IMPORTÂNCIA HISTÓRICA

O Hospital das Clínicas (HC) foi fundado em 14 de setembro de 1979. A data marca o início da transferência da unidade hospitalar do então Hospital Pedro II, ao lado do IMIP, para a edificação localizada no campus da Cidade Universitária, onde o hospital funciona hoje. Na verdade, as obras começaram na década de 1950 mas, por causa de problemas, só foram concluídas no final da década de 1970.

O HC foi criado para apoiar o ensino de graduação e pós-graduação do Centro de Ciências da Saúde, da Universidade Federal de Pernambuco (UFPE).
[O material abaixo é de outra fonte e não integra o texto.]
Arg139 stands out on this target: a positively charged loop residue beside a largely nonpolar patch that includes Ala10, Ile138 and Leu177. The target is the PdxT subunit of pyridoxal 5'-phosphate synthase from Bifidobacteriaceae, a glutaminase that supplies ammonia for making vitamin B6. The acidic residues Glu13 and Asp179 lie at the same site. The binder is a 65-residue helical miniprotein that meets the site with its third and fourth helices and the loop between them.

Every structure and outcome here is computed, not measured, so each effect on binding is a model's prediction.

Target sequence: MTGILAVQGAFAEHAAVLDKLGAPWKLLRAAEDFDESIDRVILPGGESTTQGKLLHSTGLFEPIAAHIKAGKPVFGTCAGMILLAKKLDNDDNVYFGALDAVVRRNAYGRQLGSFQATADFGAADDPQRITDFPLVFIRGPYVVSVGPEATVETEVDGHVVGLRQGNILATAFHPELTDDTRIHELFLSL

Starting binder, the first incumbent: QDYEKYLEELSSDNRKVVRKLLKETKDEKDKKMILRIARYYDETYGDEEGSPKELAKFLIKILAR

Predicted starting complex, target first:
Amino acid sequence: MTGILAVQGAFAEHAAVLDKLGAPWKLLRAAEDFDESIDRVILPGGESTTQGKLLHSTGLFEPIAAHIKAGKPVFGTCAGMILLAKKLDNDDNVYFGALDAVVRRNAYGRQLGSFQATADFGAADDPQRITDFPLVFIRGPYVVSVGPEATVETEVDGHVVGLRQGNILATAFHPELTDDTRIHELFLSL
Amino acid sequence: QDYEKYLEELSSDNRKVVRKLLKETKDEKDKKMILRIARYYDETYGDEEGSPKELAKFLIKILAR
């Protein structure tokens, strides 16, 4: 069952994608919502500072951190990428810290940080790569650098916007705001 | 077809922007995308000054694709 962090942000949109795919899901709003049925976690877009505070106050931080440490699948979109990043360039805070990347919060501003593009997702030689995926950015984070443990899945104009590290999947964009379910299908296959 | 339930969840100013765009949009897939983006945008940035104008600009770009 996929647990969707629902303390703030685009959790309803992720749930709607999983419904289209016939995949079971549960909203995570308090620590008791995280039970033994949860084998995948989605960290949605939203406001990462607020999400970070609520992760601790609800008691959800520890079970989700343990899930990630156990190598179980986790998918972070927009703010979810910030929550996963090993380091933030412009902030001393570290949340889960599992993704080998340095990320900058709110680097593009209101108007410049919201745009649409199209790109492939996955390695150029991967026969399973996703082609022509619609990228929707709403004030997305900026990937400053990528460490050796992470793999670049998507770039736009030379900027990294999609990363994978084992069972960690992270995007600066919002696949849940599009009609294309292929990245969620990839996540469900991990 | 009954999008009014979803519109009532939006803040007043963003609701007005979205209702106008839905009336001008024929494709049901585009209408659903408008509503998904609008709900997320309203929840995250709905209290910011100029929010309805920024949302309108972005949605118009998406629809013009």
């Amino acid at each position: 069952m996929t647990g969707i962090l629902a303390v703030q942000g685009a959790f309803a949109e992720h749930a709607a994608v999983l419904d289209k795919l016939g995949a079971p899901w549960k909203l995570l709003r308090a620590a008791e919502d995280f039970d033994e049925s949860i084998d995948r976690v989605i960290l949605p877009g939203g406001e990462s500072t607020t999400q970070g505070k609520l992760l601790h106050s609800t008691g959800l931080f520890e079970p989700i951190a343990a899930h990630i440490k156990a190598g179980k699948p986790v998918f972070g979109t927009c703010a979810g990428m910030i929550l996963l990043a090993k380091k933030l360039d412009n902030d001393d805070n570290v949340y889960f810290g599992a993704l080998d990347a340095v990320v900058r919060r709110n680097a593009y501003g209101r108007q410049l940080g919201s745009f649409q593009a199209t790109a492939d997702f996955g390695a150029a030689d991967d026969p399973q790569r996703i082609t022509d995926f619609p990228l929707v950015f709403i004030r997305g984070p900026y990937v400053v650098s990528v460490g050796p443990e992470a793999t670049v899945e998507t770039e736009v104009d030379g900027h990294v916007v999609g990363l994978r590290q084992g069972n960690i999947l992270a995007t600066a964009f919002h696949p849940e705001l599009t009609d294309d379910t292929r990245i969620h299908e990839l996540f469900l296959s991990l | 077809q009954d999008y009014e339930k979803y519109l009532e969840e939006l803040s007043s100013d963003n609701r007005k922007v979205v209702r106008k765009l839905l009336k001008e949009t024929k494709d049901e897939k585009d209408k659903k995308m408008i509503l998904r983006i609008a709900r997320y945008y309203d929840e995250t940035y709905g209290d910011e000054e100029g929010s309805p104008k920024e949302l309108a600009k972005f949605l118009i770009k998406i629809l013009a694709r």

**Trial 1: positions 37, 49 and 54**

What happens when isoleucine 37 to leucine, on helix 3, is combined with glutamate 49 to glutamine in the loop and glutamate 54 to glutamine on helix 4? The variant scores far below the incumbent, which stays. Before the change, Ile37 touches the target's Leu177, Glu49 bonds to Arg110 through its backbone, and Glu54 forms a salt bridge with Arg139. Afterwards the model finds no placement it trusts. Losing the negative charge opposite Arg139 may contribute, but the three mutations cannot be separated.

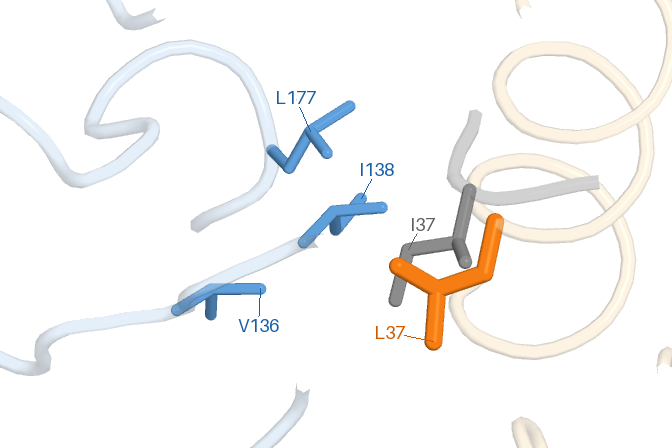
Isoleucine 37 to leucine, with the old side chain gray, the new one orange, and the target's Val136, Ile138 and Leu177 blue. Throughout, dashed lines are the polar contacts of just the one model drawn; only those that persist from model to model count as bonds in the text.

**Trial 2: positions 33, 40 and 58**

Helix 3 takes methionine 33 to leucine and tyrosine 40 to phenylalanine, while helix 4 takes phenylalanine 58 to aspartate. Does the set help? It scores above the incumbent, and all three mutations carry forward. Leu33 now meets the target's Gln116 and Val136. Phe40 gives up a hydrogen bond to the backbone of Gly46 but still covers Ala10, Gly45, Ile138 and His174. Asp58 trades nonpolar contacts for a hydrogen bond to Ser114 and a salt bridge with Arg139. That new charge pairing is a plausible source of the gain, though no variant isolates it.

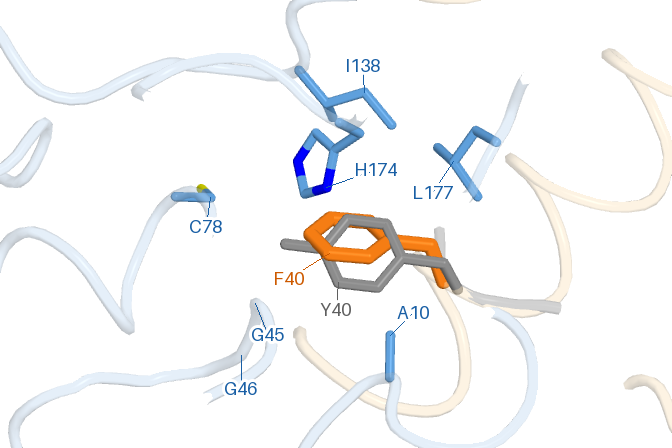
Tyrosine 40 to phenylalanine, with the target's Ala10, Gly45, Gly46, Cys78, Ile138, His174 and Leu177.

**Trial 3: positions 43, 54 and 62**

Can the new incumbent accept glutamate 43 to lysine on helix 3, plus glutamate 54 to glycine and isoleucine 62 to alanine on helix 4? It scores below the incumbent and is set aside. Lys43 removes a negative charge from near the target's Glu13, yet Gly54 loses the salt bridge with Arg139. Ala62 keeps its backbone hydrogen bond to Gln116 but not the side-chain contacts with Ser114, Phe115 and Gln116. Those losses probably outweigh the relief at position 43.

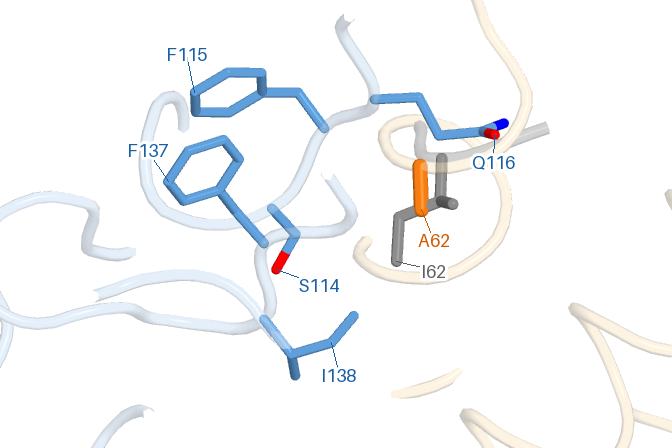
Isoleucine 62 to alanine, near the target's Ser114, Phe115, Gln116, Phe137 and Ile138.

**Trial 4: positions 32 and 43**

O hospital-escola ainda é um dos principais centros de saúde da região e oferece atendimento altamente especializado. Para funcionar, o HC recebe recursos do governo federal, por meio dos ministérios da Saúde e da Educação.

Apesar dos problemas enfrentados hoje, não se pode negar a importância histórica dos hospital universitário. "O Hospital das Clínicas é uma instituição com 32 anos de prestação de serviço à população de Pernambuco, formando e especializando médicos de todo o estado. Profissionais que se tornaram referência nacional em suas áreas", afirmou o secretário de Saúde do estado, Antônio Carlos Figueira.

Ele também citou a relevância das pesquisas científicas desenvolvidas na unidade de saúde, além da oferta de consultas e cirurgias especializadas para os pacientes da rede pública ao longo de três décadas. "A Secretaria Estadual de Saúde vai apoiar a implantação de um serviço de emergência 24h no HC, contribuindo com o Serviço Único de Saúde (SUS)", comentou o secretário.